Le port d'Ilulissat est rempli de bateaux de pêche de différentes tailles. Ils quittent la petite anse en se frayant un passage au travers des glaces flottantes et rentrent gavés de morues, flétans, soles ou autre loups (rien a voir avec le bar que les méditerranéens nomment ainsi). Les eaux sont poissonneuses à profusion. J'ai beau ne pas me faire d'illusion et réfréner mon romantisme chronique, les Inuits mythiques aux belles gueules burinées et les femmes chaussées de longues bottes de peaux ont bel et bien disparus du catalogue! Les minettes en jean moulants  roulent du cul en parlant dans leurs téléphones portables et les ados tatoués, tout de Nike vêtus, écoutent Eminem dans leur casque. Bill Gate et ses potes ont désormais atteints les coins les plus reculés de la planète, on le sait bien depuis un moment et je suis assez humaniste pour ne pas vouloir fourrer les peuples de la nature au musée, mais je ressens toujours cette même inquiétude devant l'uniformisation galopante du monde. Plus au nord, peut être auront nous la chance de croiser quelques authentiques chasseurs....Peut être mais rien de moins sûr!
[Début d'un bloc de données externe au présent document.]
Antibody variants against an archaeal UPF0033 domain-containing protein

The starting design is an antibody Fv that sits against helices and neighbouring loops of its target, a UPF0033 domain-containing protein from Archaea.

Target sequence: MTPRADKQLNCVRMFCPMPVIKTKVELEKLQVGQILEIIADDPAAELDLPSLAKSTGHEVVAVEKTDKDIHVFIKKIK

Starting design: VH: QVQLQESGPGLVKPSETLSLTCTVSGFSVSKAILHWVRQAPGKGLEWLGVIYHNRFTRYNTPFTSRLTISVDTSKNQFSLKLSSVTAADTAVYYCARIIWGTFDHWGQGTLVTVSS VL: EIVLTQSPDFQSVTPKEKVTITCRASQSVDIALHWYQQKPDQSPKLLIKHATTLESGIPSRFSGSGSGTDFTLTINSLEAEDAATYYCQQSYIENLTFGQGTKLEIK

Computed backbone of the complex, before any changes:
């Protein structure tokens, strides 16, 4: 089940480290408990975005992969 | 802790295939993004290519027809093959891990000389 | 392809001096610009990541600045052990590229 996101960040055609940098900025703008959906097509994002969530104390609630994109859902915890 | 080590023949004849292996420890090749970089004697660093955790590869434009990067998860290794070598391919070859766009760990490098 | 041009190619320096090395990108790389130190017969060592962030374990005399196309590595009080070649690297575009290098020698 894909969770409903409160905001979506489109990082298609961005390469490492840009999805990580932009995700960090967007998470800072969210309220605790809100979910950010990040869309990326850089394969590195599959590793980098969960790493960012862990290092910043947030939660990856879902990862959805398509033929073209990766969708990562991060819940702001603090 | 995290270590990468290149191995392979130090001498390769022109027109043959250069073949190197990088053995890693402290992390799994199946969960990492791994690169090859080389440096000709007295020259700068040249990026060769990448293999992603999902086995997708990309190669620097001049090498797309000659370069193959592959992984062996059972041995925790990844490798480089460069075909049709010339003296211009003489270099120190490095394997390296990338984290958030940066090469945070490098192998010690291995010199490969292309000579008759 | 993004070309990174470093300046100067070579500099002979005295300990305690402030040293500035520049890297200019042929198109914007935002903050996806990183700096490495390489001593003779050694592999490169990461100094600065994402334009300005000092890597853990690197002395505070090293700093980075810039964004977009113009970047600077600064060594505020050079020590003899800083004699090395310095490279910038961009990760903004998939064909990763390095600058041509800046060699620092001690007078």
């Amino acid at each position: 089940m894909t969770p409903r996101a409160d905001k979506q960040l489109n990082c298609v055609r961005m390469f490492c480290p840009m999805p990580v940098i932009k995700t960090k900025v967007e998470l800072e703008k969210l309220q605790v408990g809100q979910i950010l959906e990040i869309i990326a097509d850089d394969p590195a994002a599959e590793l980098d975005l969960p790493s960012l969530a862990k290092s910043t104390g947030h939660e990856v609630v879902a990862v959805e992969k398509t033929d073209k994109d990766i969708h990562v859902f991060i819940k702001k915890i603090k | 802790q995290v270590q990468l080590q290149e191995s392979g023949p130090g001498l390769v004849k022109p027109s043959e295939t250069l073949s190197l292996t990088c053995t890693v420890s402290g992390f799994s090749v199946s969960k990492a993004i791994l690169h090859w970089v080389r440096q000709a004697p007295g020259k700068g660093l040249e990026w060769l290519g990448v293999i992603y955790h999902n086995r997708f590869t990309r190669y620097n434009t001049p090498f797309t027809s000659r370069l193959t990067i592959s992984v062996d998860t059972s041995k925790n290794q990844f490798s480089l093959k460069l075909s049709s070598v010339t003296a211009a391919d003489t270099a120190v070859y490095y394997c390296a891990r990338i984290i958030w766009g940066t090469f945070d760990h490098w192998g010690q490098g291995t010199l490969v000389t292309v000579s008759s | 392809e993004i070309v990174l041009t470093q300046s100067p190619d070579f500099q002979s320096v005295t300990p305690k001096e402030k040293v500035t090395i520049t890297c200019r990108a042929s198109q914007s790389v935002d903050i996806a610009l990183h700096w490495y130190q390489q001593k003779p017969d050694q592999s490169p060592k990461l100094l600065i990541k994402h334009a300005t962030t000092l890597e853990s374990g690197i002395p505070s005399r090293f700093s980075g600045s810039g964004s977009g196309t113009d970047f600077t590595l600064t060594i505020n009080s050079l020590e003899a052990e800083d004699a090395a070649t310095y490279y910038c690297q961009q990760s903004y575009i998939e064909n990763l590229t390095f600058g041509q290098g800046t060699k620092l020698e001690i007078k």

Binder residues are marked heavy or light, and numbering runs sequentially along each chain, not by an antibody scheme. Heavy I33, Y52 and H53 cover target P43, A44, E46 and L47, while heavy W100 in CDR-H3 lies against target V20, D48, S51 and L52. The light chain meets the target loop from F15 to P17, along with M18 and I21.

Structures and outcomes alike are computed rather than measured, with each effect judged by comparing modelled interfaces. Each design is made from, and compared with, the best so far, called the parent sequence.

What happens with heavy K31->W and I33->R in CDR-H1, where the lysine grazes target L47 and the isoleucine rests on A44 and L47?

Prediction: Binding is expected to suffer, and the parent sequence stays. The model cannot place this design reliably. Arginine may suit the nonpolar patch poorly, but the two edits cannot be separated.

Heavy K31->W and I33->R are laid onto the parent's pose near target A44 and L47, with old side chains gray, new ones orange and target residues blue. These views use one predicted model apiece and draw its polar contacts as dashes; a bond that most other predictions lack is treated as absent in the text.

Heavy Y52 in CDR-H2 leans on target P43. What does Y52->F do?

Lucos s'est mis dans la tête de répertorier les bars les plus au nord du monde. Ça c'est de la vrai bonne ethnologie appliquée! Hier soir, en compagnie de l'équipage de "La Louise" nous avons joués les inspecteurs du "Gault et Millau "spécialisés "Bistrot" en allant passer la fin de la soirée au "Pub Tuukkaq". Un gros père totalement bourrés tente de pisser ses rafales de bière devant l'entrée sans s'écrouler il nous adresse un regard sans vie. Pour décrire l'ambiance qui régnait dans ce boyau sombre, entre la porte d'entrée et le comptoir situé au fond, j'évoquerais les tavernes sordides et poisseuses tapies dans les ruelles sombres des ports au 18 ème siècle. Les silhouettes aux yeux brillants et mornes  se meuvent maladroitement dans la pénombre, certains dorment, la tête pendante, un groupe de femmes déchirées chantent à tue tête, à cette table on rie niaisement, à celle ci on crie, à cette autre on pleurniche. En prévision de la fermeture maintenant imminente, les clients font provision de munitions afin de se gaver encore et encore d'alcool.
Il es minuit, au plus profond de la nuit estivale, c'est à dire qu'il fait jour comme à 22heures chez nous au 21 juin !
On est impatients de partir vers l'aventure.